How to complete this task >>
Scan the records below for the line with "Researcher: And HC S29P with HC L102I?" and the line with "Researcher: What about HC", and retype that range exactly, both ends included, pictures excepted.

Supplied records >>
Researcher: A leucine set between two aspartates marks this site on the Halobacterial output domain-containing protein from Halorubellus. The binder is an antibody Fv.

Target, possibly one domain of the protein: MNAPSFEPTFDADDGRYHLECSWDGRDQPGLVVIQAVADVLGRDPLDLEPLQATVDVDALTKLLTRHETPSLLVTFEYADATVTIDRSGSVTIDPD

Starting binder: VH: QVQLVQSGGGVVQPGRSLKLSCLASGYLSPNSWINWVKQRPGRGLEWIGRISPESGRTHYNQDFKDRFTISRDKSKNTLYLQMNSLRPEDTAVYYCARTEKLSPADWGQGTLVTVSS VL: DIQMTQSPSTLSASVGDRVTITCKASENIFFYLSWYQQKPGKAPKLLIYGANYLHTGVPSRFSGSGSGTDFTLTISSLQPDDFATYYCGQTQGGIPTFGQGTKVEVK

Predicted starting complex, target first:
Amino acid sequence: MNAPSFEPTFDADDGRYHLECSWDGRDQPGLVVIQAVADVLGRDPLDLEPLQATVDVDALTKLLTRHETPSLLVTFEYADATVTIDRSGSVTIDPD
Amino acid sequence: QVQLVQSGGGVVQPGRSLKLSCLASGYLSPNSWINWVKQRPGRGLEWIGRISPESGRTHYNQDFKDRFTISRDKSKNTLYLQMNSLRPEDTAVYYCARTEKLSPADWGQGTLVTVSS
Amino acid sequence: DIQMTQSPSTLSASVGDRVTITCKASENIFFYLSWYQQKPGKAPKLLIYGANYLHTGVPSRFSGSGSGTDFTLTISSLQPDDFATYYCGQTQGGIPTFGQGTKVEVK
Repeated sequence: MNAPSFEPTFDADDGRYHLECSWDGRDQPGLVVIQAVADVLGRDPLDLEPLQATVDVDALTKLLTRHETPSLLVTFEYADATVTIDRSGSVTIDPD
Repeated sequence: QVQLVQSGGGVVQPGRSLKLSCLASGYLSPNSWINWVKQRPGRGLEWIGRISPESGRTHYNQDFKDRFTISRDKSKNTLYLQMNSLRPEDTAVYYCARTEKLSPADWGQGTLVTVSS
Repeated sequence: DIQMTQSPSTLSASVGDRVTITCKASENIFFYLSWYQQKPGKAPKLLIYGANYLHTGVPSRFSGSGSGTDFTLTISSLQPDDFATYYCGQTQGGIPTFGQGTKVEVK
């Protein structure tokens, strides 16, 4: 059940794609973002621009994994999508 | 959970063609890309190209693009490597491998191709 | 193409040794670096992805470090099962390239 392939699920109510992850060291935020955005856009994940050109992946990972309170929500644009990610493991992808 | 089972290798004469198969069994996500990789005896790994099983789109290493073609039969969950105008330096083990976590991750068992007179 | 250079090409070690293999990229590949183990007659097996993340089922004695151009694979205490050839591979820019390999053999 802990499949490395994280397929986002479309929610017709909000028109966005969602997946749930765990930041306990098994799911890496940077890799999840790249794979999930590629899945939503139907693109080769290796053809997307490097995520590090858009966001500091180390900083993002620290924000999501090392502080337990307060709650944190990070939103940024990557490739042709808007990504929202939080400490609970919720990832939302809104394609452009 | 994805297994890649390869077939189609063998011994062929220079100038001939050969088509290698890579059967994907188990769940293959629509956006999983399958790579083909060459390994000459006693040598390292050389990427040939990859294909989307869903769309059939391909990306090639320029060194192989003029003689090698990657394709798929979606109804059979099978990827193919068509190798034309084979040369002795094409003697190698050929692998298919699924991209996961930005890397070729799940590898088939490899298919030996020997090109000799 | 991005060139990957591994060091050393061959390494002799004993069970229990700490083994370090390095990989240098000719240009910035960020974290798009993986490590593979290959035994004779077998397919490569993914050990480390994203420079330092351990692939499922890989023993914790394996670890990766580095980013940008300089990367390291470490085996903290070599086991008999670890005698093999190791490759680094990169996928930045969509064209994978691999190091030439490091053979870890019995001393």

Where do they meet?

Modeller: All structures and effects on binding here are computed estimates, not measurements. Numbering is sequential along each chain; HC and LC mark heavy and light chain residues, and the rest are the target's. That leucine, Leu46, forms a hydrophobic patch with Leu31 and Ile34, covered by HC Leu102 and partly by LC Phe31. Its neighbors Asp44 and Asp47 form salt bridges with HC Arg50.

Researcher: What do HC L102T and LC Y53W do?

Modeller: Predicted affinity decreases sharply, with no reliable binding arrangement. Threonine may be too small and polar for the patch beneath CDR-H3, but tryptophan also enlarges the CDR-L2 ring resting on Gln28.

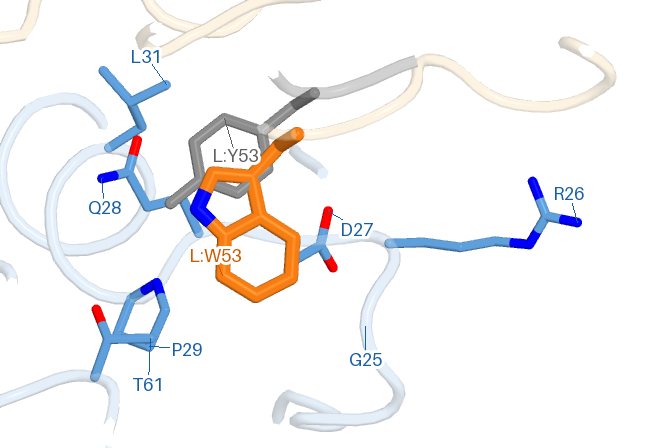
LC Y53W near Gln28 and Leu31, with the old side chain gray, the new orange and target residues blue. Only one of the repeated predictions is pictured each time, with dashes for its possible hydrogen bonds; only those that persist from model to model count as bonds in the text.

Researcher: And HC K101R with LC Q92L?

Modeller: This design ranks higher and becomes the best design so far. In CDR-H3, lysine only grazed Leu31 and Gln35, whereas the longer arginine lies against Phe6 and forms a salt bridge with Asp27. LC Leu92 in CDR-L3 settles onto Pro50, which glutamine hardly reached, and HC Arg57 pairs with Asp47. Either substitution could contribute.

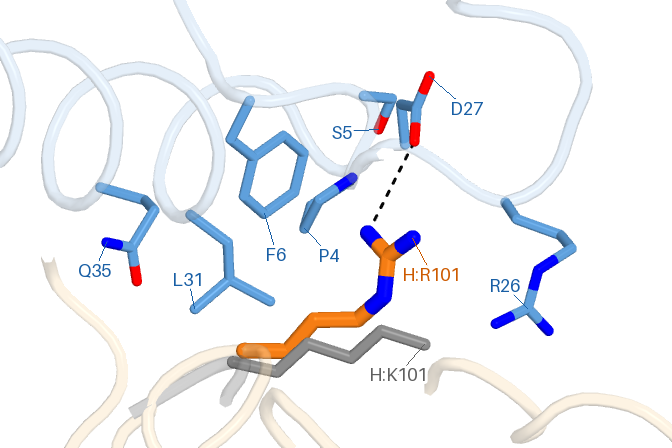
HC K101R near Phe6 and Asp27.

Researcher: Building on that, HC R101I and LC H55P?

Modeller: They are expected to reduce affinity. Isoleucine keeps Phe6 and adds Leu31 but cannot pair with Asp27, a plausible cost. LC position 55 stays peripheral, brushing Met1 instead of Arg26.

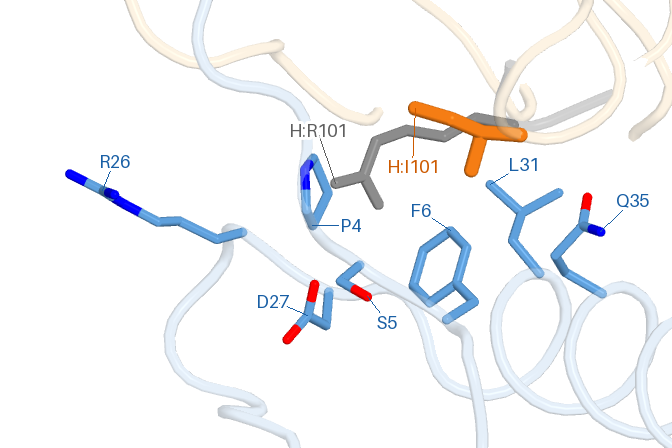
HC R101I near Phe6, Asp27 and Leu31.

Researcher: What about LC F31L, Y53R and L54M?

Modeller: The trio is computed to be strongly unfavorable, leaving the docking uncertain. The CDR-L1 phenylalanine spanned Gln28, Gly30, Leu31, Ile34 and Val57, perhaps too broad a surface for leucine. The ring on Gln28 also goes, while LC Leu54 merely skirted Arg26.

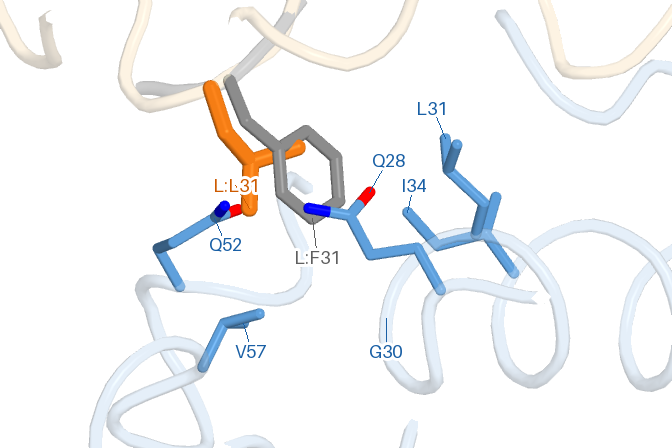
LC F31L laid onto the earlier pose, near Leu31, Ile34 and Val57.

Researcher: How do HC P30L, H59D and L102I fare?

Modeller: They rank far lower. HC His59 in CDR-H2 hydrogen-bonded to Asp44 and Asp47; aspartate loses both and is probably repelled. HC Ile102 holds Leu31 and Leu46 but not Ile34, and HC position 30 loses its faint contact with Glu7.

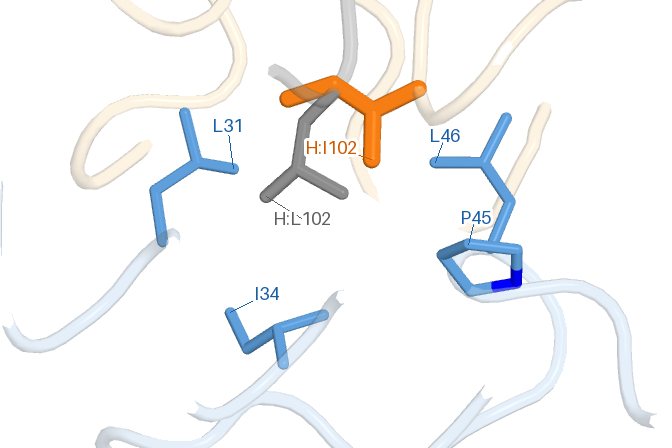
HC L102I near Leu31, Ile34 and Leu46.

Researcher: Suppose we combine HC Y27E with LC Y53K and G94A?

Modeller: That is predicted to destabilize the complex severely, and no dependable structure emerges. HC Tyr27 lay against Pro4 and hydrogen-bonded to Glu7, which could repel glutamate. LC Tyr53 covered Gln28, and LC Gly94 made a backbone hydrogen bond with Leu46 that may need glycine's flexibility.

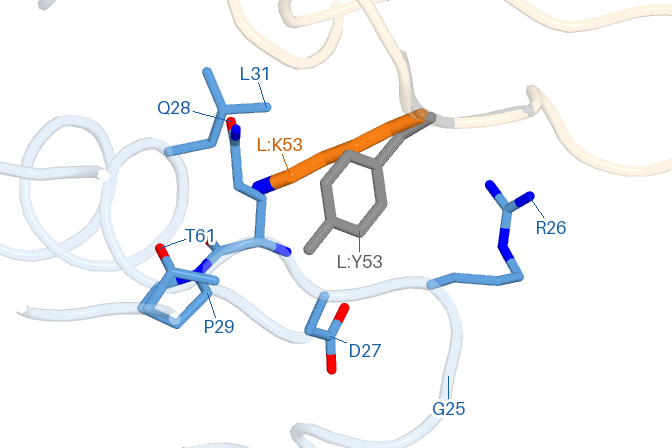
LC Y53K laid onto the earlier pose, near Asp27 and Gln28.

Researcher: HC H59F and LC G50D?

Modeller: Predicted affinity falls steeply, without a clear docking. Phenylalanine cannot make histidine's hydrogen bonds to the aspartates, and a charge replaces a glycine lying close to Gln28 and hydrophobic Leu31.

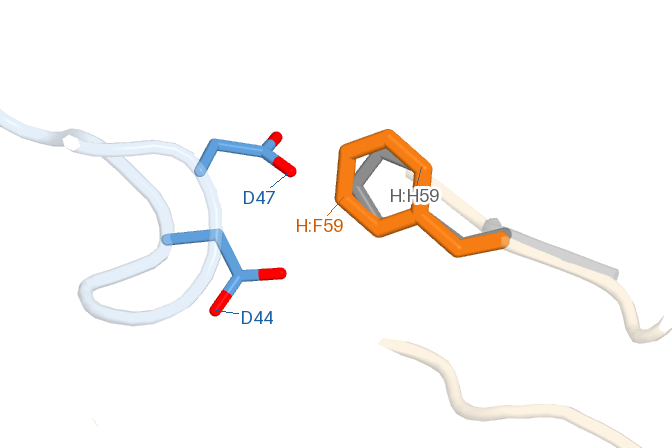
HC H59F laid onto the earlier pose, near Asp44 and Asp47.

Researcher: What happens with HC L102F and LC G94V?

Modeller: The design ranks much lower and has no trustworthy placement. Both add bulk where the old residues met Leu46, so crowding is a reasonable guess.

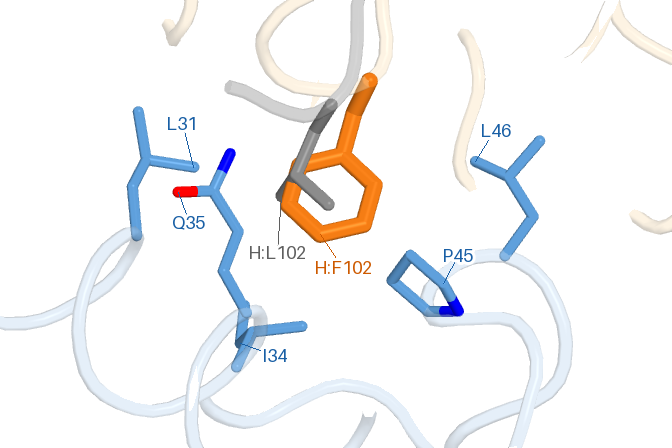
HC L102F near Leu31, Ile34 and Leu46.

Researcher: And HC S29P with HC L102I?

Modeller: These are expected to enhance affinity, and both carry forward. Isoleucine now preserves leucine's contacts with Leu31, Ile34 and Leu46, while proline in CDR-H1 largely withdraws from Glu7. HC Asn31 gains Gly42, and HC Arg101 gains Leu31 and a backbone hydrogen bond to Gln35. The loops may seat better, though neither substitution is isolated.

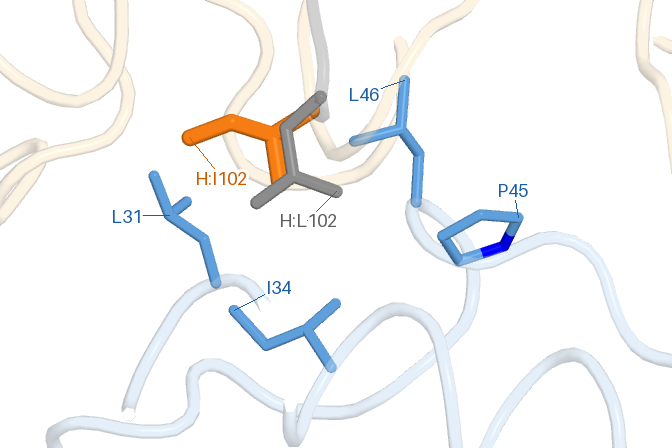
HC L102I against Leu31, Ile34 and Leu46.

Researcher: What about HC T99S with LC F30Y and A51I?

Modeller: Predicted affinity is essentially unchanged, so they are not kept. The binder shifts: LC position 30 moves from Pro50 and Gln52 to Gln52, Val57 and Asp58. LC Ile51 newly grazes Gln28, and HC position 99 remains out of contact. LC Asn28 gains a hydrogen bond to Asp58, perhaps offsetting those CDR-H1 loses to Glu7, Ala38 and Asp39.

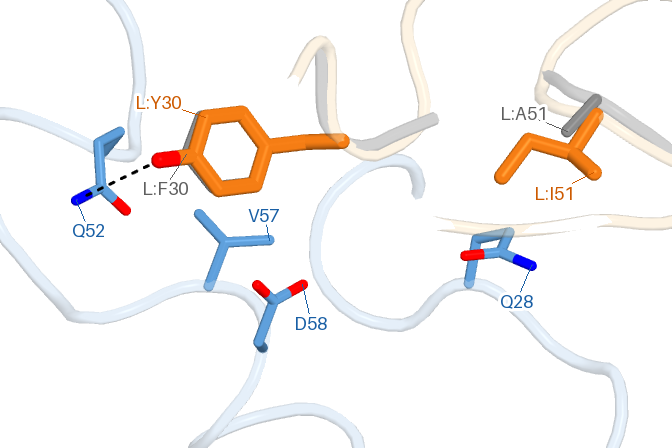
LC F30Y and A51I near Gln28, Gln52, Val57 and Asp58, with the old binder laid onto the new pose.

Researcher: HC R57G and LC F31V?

Written solution >>
Researcher: And HC S29P with HC L102I?

Modeller: These are expected to enhance affinity, and both carry forward. Isoleucine now preserves leucine's contacts with Leu31, Ile34 and Leu46, while proline in CDR-H1 largely withdraws from Glu7. HC Asn31 gains Gly42, and HC Arg101 gains Leu31 and a backbone hydrogen bond to Gln35. The loops may seat better, though neither substitution is isolated.

HC L102I against Leu31, Ile34 and Leu46.

Researcher: What about HC T99S with LC F30Y and A51I?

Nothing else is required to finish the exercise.